*** Opening of Source information ***
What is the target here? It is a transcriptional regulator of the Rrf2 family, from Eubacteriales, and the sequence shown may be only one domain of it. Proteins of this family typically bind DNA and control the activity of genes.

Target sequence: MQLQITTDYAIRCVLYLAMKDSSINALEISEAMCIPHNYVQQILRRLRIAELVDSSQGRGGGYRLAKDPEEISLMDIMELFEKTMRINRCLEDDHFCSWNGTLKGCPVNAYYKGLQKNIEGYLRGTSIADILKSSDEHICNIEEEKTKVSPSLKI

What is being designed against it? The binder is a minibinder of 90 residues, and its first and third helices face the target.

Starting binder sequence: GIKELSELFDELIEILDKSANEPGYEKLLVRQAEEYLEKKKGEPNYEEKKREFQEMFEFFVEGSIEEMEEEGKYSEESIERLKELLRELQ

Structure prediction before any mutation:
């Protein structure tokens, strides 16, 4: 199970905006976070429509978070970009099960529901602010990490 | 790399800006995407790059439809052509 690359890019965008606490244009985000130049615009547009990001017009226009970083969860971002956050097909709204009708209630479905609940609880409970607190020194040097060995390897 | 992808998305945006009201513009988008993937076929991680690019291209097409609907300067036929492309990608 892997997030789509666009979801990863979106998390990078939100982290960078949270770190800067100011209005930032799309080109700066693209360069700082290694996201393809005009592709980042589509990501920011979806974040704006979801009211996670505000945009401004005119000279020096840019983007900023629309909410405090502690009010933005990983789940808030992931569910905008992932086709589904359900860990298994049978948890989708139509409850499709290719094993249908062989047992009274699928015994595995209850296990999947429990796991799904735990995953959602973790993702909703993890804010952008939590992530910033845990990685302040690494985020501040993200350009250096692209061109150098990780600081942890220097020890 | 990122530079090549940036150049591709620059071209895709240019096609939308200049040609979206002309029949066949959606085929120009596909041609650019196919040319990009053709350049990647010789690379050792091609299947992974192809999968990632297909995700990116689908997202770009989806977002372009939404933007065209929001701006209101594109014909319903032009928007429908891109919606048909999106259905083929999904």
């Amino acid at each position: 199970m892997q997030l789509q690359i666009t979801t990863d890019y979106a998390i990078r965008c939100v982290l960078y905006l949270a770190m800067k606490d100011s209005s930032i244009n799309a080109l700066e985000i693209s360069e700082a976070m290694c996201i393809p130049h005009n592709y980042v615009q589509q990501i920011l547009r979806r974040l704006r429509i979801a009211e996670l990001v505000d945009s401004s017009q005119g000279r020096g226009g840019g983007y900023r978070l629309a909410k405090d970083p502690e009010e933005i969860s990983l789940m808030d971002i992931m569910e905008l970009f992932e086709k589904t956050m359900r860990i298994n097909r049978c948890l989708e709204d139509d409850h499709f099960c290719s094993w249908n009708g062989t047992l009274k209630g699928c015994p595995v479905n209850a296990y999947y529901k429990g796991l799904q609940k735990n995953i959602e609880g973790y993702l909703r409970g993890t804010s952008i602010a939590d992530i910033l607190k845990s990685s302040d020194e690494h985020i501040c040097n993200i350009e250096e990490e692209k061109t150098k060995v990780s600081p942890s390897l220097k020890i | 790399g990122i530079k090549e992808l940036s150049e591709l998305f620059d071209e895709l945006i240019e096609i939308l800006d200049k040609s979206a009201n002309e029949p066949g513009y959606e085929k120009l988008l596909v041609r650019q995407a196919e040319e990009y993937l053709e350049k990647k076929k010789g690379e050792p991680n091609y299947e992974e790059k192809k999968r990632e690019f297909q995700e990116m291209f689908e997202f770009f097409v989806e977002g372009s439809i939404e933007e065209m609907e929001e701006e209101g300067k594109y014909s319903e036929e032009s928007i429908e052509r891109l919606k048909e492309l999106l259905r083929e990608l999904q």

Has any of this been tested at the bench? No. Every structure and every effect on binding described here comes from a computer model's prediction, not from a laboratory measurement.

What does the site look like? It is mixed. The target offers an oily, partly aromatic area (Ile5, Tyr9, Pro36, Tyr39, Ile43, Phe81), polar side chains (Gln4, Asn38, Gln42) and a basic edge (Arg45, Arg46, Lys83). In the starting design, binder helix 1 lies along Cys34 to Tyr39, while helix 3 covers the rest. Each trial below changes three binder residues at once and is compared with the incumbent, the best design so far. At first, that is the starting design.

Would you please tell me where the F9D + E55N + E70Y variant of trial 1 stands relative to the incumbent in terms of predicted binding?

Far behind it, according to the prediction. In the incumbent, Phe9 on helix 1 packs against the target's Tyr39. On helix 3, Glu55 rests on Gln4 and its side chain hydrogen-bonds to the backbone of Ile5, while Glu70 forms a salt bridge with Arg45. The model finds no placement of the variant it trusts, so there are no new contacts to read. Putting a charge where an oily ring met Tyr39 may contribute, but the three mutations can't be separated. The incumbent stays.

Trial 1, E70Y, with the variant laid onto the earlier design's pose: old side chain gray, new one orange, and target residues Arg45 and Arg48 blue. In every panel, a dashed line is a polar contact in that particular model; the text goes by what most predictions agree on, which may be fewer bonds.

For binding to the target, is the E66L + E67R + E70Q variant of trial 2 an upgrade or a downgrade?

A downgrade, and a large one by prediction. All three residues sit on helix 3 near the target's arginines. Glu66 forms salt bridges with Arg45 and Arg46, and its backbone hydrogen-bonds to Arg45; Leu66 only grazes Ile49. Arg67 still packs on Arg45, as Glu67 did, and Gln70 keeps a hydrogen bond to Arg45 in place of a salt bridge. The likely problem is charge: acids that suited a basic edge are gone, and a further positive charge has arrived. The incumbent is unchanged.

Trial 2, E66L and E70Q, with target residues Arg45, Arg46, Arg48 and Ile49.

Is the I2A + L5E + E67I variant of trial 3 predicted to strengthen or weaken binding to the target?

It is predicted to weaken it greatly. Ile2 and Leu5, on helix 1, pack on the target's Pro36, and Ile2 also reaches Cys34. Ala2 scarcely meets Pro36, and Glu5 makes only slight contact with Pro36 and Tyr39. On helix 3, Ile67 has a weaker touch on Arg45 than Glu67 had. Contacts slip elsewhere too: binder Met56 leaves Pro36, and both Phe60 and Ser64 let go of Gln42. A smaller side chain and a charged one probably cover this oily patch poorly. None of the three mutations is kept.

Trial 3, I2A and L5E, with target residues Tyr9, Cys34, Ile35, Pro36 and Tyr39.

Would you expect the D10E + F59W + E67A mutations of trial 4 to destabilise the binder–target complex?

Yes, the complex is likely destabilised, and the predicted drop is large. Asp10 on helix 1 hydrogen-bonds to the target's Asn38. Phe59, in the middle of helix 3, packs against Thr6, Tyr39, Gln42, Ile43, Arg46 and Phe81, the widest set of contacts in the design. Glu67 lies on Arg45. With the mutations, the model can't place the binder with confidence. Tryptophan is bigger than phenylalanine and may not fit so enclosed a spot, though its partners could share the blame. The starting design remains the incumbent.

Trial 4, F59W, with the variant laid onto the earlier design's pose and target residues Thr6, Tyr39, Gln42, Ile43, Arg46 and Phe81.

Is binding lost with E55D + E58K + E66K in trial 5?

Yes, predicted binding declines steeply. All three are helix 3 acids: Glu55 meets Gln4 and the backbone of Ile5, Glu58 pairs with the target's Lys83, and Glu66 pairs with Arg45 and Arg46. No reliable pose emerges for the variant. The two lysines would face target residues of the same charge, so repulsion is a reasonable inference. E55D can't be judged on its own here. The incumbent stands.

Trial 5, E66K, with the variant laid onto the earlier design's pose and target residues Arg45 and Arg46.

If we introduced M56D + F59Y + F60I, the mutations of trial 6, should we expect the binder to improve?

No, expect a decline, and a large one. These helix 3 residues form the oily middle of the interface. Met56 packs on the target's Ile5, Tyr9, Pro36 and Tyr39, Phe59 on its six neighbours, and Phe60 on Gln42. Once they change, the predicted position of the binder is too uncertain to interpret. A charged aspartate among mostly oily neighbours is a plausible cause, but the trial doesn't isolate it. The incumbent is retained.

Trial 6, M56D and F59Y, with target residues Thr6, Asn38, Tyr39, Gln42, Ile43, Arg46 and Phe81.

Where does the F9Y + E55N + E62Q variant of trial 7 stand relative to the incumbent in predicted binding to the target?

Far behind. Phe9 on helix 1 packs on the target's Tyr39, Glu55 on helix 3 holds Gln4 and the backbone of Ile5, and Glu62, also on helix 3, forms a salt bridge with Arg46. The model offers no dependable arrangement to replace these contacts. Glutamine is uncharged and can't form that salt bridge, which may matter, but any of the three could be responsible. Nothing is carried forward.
*** Close of Source information ***
• What to work on:
Each line that holds the word "edge" should be extracted from the records.

• Task response:
What does the site look like? It is mixed. The target offers an oily, partly aromatic area (Ile5, Tyr9, Pro36, Tyr39, Ile43, Phe81), polar side chains (Gln4, Asn38, Gln42) and a basic edge (Arg45, Arg46, Lys83). In the starting design, binder helix 1 lies along Cys34 to Tyr39, while helix 3 covers the rest. Each trial below changes three binder residues at once and is compared with the incumbent, the best design so far. At first, that is the starting design.
A downgrade, and a large one by prediction. All three residues sit on helix 3 near the target's arginines. Glu66 forms salt bridges with Arg45 and Arg46, and its backbone hydrogen-bonds to Arg45; Leu66 only grazes Ile49. Arg67 still packs on Arg45, as Glu67 did, and Gln70 keeps a hydrogen bond to Arg45 in place of a salt bridge. The likely problem is charge: acids that suited a basic edge are gone, and a further positive charge has arrived. The incumbent is unchanged.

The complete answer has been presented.